## What is expected
The answer must consist of every line below containing "contacts".
Source data below:
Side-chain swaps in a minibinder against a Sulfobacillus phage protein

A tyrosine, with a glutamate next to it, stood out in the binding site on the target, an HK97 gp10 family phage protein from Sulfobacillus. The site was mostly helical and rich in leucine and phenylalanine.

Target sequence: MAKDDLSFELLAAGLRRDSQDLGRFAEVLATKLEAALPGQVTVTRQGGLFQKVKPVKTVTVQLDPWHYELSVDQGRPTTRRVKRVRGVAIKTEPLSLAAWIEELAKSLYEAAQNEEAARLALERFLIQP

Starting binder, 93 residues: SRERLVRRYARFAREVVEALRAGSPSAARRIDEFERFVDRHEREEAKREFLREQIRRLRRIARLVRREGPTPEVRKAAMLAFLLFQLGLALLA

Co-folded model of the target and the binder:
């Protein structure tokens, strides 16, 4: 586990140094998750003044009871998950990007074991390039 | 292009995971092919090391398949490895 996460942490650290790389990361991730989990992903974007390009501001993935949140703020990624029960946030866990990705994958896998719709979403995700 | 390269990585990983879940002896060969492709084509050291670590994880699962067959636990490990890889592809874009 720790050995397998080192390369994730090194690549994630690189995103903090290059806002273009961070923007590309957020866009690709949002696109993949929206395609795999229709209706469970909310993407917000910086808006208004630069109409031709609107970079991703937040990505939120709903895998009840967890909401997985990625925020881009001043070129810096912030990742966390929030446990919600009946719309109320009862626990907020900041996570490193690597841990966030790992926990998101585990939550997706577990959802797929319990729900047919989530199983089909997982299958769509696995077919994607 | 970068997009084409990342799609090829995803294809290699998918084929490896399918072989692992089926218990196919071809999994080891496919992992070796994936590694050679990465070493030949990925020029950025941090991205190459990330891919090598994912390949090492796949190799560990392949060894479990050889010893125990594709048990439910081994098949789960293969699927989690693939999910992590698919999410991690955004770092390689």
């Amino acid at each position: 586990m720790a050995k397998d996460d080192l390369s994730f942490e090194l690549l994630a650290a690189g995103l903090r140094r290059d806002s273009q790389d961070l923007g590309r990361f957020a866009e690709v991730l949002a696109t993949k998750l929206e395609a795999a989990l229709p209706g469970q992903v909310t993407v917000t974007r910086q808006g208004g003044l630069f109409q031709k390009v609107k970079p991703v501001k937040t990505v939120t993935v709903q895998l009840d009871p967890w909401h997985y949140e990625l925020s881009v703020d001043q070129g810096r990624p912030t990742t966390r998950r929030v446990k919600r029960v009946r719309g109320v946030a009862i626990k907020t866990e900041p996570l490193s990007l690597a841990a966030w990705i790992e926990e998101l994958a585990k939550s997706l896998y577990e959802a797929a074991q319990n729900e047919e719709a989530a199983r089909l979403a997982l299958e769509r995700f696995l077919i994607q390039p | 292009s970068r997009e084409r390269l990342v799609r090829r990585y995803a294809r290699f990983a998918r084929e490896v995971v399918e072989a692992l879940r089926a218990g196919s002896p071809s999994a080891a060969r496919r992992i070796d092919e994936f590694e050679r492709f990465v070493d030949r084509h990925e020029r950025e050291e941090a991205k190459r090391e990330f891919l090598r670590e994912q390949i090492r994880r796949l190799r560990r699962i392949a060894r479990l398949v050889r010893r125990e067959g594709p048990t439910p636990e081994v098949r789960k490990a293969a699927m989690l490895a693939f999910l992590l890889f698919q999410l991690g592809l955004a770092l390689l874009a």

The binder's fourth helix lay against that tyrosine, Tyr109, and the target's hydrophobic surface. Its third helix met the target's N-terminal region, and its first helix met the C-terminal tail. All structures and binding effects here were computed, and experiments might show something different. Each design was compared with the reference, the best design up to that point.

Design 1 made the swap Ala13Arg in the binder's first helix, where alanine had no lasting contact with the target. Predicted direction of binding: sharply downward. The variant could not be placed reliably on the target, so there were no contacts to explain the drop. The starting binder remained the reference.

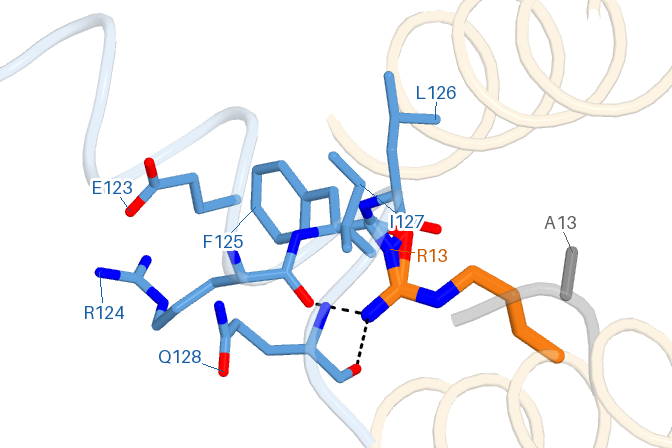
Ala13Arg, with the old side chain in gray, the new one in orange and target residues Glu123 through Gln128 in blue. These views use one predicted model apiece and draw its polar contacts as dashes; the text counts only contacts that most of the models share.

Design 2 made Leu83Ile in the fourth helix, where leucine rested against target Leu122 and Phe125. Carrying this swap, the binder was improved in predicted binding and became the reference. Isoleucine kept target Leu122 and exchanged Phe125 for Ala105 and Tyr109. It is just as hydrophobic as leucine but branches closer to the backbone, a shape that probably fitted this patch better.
End of Source data.
## Result for this task
Design 1 made the swap Ala13Arg in the binder's first helix, where alanine had no lasting contact with the target. Predicted direction of binding: sharply downward. The variant could not be placed reliably on the target, so there were no contacts to explain the drop. The starting binder remained the reference.
Ala13Arg, with the old side chain in gray, the new one in orange and target residues Glu123 through Gln128 in blue. These views use one predicted model apiece and draw its polar contacts as dashes; the text counts only contacts that most of the models share.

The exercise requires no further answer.